I know this Delilah of which you speak. I manage to stuff my ears with wax when she sings, but my wife steers straight for the rocks. If I were a better man, or a more tolerant one, I'd harness that energy for good (or at least for my own benefit).

I don't know Jack, however (badump-bump). Nice to seem my theory holding up.

I don't think radio will die so long as people are stuck in cars (though the thought of an iPod was sounding really good Friday), but it seems the demographics are getting reimagined these days.

Schad the dj is a funny thought.

Archaeopteryx said...

Here's another observation about commercial radio: if the station calls itself "Mix97" or claims to have a great "mix," then you can be sure that what they mean is that they mix in one good song for about every five shitty ones.

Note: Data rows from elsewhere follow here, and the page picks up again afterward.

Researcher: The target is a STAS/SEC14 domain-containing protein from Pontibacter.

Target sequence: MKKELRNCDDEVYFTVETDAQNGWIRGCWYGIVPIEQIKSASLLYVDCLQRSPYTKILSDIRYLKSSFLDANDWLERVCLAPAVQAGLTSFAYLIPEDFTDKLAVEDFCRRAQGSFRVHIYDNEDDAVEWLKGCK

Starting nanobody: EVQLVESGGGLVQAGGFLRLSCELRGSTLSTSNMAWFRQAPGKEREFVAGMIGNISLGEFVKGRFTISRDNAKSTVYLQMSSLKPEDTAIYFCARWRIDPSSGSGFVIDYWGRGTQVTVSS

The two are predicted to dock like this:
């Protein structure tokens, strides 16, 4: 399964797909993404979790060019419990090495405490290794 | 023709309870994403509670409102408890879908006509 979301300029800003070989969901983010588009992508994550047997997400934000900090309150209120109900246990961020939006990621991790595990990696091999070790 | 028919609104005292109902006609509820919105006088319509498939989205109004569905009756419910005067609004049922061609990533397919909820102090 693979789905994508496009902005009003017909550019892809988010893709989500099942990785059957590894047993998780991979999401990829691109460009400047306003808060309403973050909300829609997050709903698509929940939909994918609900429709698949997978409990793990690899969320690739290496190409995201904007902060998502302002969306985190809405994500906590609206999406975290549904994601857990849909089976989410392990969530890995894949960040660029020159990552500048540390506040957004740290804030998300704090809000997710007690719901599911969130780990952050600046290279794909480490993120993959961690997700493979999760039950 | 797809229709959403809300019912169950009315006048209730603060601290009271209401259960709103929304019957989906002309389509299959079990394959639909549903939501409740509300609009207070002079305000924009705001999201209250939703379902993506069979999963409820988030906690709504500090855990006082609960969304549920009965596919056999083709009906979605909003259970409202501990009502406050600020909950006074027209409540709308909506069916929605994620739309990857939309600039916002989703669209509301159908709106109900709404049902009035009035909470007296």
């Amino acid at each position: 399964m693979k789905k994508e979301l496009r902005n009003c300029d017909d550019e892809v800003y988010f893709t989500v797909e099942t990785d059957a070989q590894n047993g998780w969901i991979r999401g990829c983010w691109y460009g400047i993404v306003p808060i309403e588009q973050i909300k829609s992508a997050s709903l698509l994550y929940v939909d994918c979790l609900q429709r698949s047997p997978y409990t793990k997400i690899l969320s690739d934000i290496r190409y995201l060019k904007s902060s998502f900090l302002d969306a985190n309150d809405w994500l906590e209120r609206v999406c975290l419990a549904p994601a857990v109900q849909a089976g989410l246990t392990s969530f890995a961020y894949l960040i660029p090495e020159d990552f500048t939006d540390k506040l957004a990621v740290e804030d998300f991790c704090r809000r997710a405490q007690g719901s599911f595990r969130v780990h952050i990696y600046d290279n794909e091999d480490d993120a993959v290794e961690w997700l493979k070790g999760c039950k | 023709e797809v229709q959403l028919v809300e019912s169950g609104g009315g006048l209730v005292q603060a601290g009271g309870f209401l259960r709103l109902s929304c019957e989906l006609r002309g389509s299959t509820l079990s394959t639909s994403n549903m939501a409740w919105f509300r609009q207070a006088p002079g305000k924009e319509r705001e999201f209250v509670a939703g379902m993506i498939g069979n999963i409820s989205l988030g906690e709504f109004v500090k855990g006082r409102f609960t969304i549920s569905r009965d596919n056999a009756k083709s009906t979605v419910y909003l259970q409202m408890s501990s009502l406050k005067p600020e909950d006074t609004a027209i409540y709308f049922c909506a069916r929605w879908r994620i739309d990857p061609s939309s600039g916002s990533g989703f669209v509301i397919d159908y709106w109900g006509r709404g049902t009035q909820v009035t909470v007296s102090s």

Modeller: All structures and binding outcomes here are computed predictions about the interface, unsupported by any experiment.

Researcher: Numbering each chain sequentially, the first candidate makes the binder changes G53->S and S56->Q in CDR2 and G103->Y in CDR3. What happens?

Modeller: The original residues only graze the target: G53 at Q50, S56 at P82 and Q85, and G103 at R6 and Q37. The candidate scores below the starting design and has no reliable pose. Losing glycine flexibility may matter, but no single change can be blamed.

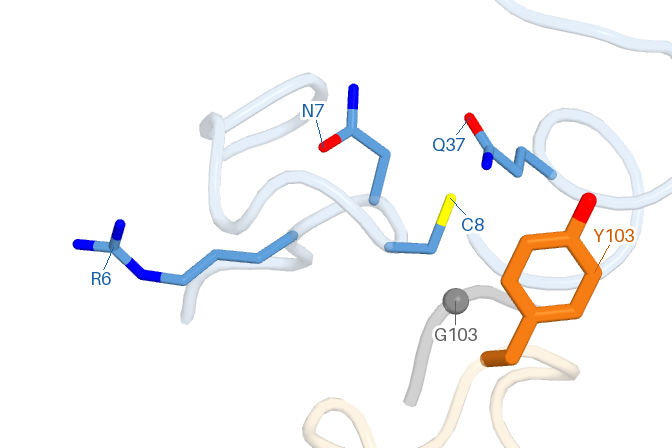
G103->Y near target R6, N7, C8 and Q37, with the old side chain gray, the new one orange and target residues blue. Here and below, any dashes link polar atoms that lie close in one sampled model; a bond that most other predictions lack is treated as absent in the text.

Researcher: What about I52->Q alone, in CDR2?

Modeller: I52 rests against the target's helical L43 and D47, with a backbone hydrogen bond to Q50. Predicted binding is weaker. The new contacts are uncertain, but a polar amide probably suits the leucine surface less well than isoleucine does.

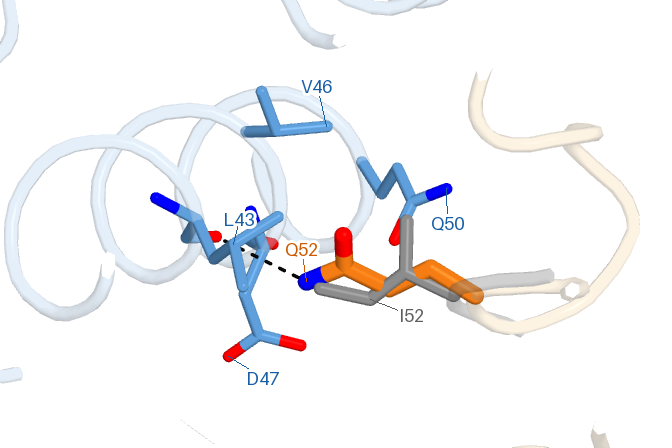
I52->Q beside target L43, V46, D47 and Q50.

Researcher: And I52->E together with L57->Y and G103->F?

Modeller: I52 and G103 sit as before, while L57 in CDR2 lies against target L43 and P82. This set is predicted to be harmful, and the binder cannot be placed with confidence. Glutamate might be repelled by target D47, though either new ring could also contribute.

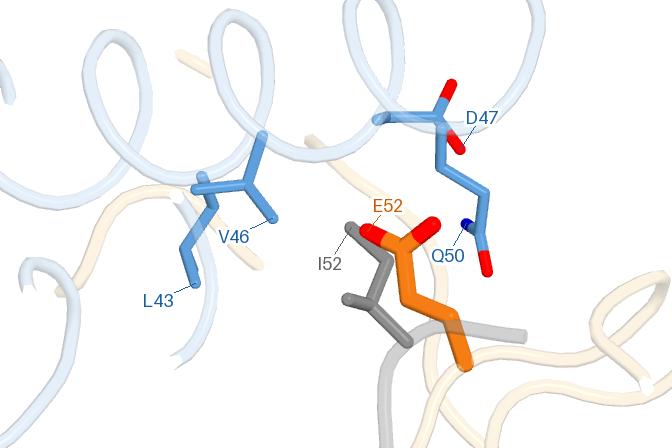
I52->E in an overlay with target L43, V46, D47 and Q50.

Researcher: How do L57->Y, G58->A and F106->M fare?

August, I'm sure you meant "fortunately."

august said...

I also noticed the other day that Casey Casum's top 40 is down to 10. War of attrition, I suppose.

Archaeopteryx said...

August, that has more to do with the fact that it's damn near impossible to find 10 decent pop songs at any one time.

Robert Scheidler said...

"Unfortunately" and "listening to Lucinda Williams" can never be used in the same sentence, without also having a negative -- eg "Unfortunately, I am not listening...."

Top 10 would be a real stretch if you mean songs currently on the charts -- most of the time, it would be hard to come up with two!